The same painter Grosz, exiled in America, acquired Metropolis in 1959, shortly before he died, and sold it to the New York dealer Richard L. Feigen, from whom Baron Thyssen would buy it in 1978.

There are 80 works that cover eight spaces. The exhibition is structured around a first room, called “Workshops”, which refers to the “laboratories of ideas” in which the studios of artists such as Ernst Ludwig Kirchner and Erich Heckel became. Next is a room with the “Cultural References” that inspired the expressionists: Les Vessenots en Auvers (1890), by Van Gogh, Sunset (1888), by Munch, or Comings and Goings (1887), by Gauguin, which could be considered the predecessors of modernism.

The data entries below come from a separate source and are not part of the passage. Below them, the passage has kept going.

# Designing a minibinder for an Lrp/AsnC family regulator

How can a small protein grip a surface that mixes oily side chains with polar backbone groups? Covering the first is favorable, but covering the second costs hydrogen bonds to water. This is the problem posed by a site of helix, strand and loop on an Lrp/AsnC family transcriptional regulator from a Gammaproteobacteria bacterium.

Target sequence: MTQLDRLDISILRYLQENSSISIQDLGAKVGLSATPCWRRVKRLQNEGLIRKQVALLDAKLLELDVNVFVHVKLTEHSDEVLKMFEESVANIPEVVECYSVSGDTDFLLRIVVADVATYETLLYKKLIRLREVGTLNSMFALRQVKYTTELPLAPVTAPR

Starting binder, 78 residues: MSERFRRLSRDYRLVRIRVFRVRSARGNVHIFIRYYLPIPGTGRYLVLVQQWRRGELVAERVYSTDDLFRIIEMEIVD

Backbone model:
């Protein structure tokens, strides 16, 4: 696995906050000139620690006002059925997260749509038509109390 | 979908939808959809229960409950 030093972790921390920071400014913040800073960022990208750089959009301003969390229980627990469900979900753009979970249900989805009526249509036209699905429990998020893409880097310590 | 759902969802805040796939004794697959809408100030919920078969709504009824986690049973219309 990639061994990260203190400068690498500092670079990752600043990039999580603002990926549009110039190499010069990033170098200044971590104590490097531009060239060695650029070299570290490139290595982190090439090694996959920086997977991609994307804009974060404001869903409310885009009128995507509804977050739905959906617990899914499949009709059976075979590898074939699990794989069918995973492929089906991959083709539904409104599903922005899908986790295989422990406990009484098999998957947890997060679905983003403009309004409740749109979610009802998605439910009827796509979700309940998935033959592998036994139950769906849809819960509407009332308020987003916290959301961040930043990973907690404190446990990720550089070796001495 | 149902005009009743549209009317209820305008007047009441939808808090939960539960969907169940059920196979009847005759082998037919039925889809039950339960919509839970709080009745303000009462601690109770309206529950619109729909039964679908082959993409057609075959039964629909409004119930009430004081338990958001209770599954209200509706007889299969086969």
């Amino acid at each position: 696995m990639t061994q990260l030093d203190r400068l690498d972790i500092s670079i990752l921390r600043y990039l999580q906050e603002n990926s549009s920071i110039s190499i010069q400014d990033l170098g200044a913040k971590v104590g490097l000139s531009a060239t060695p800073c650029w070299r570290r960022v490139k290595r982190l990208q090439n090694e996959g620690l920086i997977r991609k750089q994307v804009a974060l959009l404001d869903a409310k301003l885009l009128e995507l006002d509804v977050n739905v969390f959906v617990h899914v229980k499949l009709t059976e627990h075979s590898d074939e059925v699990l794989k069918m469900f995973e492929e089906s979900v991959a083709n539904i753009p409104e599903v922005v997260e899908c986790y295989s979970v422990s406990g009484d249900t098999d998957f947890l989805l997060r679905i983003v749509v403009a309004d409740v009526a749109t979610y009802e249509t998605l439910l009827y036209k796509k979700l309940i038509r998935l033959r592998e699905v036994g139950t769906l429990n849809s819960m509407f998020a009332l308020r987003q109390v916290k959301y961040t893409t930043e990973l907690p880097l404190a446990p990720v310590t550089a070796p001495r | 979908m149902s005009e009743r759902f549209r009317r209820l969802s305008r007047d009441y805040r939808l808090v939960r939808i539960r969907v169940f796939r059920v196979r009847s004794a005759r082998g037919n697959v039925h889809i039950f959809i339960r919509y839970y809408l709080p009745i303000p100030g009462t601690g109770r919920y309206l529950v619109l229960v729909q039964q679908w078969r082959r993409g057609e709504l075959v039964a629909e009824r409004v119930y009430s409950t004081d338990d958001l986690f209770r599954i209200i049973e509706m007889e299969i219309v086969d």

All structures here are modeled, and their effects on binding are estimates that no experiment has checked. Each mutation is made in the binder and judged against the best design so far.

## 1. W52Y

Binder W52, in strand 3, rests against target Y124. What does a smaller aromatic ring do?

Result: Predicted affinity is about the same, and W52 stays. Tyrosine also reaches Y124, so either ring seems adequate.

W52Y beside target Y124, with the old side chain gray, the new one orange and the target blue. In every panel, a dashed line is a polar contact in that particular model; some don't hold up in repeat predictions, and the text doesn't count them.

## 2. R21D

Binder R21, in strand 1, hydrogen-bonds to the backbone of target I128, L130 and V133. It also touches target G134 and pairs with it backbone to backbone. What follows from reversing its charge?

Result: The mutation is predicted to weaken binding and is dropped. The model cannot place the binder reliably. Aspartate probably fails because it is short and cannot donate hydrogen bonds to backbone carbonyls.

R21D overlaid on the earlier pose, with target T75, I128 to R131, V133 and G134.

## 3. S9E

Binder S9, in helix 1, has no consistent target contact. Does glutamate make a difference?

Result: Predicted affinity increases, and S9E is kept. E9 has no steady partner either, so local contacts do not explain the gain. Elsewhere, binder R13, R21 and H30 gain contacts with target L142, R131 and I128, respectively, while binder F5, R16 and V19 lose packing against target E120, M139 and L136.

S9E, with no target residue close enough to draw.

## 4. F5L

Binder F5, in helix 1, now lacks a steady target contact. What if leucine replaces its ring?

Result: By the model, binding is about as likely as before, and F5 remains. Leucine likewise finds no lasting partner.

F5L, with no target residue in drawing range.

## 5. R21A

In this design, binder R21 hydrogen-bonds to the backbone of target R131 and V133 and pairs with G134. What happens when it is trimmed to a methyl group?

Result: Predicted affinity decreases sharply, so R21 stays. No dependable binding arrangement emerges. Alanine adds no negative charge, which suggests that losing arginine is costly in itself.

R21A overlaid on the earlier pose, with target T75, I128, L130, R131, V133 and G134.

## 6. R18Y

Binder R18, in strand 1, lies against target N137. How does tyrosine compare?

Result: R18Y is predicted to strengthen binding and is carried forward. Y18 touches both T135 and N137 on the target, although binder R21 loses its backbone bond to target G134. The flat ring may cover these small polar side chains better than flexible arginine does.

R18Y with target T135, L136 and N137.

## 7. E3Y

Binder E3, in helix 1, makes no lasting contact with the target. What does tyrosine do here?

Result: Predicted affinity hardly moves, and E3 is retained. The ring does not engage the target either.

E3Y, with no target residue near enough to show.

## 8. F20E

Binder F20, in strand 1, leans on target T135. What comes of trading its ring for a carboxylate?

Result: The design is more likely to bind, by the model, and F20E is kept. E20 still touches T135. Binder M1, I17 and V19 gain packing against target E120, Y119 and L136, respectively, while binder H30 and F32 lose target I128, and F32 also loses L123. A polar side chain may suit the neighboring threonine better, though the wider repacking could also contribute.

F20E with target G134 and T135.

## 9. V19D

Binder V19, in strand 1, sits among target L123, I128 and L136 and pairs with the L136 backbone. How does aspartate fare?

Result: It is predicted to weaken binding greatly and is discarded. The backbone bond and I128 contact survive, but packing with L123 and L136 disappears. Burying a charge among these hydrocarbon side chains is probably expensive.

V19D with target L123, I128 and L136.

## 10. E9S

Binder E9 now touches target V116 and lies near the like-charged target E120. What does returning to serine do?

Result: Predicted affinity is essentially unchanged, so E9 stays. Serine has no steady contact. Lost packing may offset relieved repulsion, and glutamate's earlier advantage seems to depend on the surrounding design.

In the third room, “Exteriors”, there are landscapes such as Summer in Nidden (1919-1920), by Max Pechstein, Bridge in the Marsh (1910), by Emil Nolde, or Brick Factory (1907), by Eric Heckel, that recall the importance of outdoor space and nature as an extension of the artist’s studio. The bridge between the exterior and interior world, tradition and modernity through abstraction, is reflected in the next room, “Popular Airs”, which brings together works by Kandinsky, Paul Klee, August Macke and Jawlensky. The chapter “Diffusion” -which includes paintings by Paul Klee, Kandinsky, Macke and Lyonel Feininger- recalls the evolution of those expressionist manifestos of the early 20th century, which were overshadowed by the Great War. The “Stigmatization”, “Rehabilitation” and “Internationalization” rooms summarize how history progressed.fraenzi-before-a-carved-chair-1910.jpgFränzi before a carved chair 1910. Ernst Ludwig Kirchner.

German Expressionism is not only one of the most comprehensive European collections of modern art, with its explosion of unnatural colours, expressive force and aggressive brushstrokes, but also an X-ray of the convulsive beginning of the 20th century in Europe. What better occasion than this year 2020 to revisit it.

In addition to this temporary exhibition, you can also access the permanent collection of the museum, which has adapted the strict health safety protocols, including the reduction of capacity. This allows the public to enjoy, almost exclusively, the hoppers, caravaggios, monets or van goghs that are part of the museum.